While still waiting in line to pay, Jay sees the man that cut them off at the parking lot and wants to give him a piece of his mind to demonstrate to Luke and Manny how his tougher approach will work, but it turns out that the man had no idea that he cut them off because he is very depressed over the death of his dog "Spot", crying all over Jay. Eventually Jay sees he has been rough and apologizes to Phil.

Cameron (Eric Stonestreet) and Mitchell (Jesse Tyler Ferguson) learn from a mom they know that Lily bit her son at the playground. At first they deny this, because they think that they are being blamed for just being gay but they come to realize that it was true after Lily bites Cameron. They decide to look at some ways to discipline her, but Cameron is too soft and proposes to sing a song to Lily about not biting while Mitchell is fond of an idea that he got from the Internet to put pepper in her mouth. After the song, they realize that it does not work. This leads Mitchell and Cameron into a fight where Mitchell bites Cameron and tells him to "sing me a song about it". They soon come to accept that their daughter is not perfect, right after that Lily slaps Mitchell and Cameron starts laughing hysterically.

In the epilogue of the episode, it turns out that the cologne man was Longines, a friend of Cameron and Mitchell's, who turns to them for comfort. Mitchell points out that Longines had it coming because he always sprayed while asking.

==Production==
"Dance Dance Revelation" is the second episode written by Iiana Wernick. Wernick had previously written the first season finale, "Family Portrait". The episode was also the first episode directed by Gail Mancuso.

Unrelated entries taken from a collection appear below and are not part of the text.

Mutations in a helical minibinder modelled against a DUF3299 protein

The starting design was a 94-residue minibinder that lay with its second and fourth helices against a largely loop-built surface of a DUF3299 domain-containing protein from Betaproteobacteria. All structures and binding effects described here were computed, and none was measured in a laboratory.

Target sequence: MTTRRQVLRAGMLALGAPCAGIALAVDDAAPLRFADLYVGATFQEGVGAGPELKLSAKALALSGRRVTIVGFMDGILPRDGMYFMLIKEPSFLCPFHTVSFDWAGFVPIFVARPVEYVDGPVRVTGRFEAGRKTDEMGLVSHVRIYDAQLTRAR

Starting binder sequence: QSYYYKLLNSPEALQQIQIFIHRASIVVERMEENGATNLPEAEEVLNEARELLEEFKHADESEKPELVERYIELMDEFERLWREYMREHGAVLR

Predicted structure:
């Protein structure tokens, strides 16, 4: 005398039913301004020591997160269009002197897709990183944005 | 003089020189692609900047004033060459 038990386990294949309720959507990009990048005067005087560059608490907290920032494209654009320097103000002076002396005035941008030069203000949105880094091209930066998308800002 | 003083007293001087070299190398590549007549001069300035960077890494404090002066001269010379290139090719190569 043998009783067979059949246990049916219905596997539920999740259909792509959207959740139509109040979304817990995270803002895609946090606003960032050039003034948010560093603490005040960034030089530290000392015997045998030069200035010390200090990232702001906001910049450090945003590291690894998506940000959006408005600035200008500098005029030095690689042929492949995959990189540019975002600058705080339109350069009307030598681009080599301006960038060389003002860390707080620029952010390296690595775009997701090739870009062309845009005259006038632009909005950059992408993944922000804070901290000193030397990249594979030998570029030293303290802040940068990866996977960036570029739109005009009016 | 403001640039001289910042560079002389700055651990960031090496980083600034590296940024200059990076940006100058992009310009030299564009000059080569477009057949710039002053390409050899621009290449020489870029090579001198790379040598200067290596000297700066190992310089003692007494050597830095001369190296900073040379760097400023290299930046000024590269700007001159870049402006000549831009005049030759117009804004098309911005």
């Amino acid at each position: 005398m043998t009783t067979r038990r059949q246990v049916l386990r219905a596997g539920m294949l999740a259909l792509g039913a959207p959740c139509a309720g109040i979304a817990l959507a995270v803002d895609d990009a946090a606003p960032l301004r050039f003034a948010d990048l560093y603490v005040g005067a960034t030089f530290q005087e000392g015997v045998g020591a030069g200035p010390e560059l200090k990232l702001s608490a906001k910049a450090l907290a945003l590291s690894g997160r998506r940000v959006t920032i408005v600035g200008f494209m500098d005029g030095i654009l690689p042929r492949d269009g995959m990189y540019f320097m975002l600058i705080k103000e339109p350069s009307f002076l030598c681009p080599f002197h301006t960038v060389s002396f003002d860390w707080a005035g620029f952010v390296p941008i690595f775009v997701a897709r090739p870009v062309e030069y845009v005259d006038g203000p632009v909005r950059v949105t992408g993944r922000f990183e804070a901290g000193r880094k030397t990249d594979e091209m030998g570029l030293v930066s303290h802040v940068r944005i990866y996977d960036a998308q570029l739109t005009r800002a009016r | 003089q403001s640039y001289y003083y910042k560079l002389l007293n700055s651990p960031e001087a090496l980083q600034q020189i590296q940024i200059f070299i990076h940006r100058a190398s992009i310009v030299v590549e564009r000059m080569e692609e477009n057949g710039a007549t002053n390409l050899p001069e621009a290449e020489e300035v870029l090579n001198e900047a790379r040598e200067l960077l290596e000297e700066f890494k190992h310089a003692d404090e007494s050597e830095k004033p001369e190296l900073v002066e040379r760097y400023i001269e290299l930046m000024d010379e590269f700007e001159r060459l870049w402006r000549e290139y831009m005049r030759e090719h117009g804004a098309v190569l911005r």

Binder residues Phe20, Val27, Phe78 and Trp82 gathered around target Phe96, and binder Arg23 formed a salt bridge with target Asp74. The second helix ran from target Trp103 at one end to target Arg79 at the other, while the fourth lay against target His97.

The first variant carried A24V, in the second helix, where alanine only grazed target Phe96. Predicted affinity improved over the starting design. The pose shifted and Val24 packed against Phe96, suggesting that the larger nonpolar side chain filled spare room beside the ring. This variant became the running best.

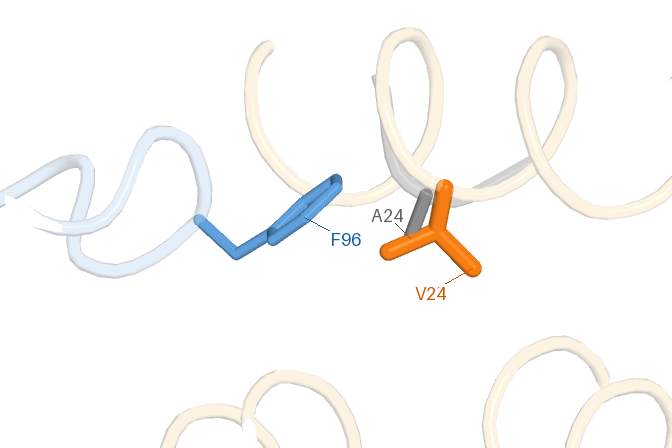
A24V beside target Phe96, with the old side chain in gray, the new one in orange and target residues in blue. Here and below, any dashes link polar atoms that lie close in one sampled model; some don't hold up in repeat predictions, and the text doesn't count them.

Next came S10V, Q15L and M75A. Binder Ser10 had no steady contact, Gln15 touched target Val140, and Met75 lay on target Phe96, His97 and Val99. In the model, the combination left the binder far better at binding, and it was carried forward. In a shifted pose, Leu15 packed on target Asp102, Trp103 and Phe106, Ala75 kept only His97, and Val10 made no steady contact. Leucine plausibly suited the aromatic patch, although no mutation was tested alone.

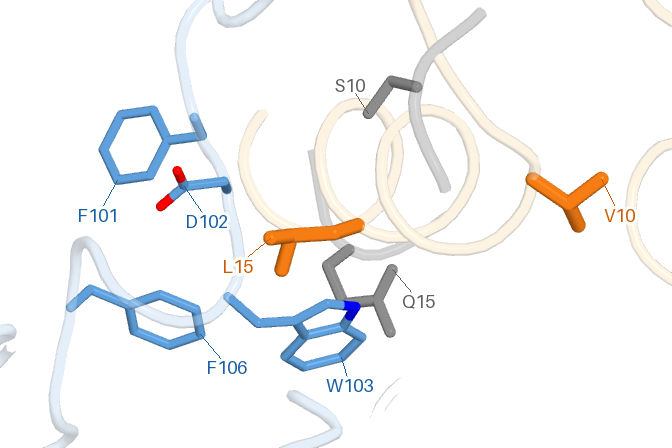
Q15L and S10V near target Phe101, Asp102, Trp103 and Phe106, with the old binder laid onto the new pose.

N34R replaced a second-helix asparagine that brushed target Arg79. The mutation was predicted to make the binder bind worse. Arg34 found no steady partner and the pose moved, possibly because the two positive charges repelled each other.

The episode features Danny Trejo as the school janitor, Gus. On October 7, 2010, William Keck of TV Guide reported that movie star Danny Trejo was set to guest star as a janitor who befriends Gloria. The episode was originally reported by TV Guide to have Claire become friends with Gus while TV Squad reported that she was to face off with the janitor.

==Reception==
===Ratings===
In its original American broadcast, "Dance Dance Revelation" was viewed by an estimated 11.075 million viewers and received a 4.1 rating/11% share among adults between the ages of 18 and 49 dropping 15% from the previous non-special episode, "Manny Get Your Gun" and is the second lowest rated episode this season just behind "Mother Tucker". Despite the drop the episode was the highest rated episode of the night. The episode became the second highest rated scripted program of the original week it aired after Glee. The episode also became the highest rated show on the ABC network that week.

===Reviews===

It’s not unusual for episodes to split the characters up this way among storylines, but the fact that they were kept in these bottles for almost the entire running time created a sense of stasis verging on claustrophobia at times.
— Donna Bowman, The A.V. Club

Since airing, the episode has received positive reviews from critics.

TV Squad writer Joel Keller praised the episode saying that, unlike the previous Christmas-time episode, this episode had "returned to the classic formula that has made this show be so consistent over the last season and a half: big laughs, great acting, and believable emotional payoffs." The A.V. Club writer Donna Bowman was disappointed with "Dance Dance Revelation", saying that the characters seemed separated commenting that "Most of the problem is not with the plot but with the way the characters were kept in separate silos throughout the episode."

Rachel Maddux of New York praised the episode calling it "thoughtful, funny, and well-executed enough to make up for that egregious transgression."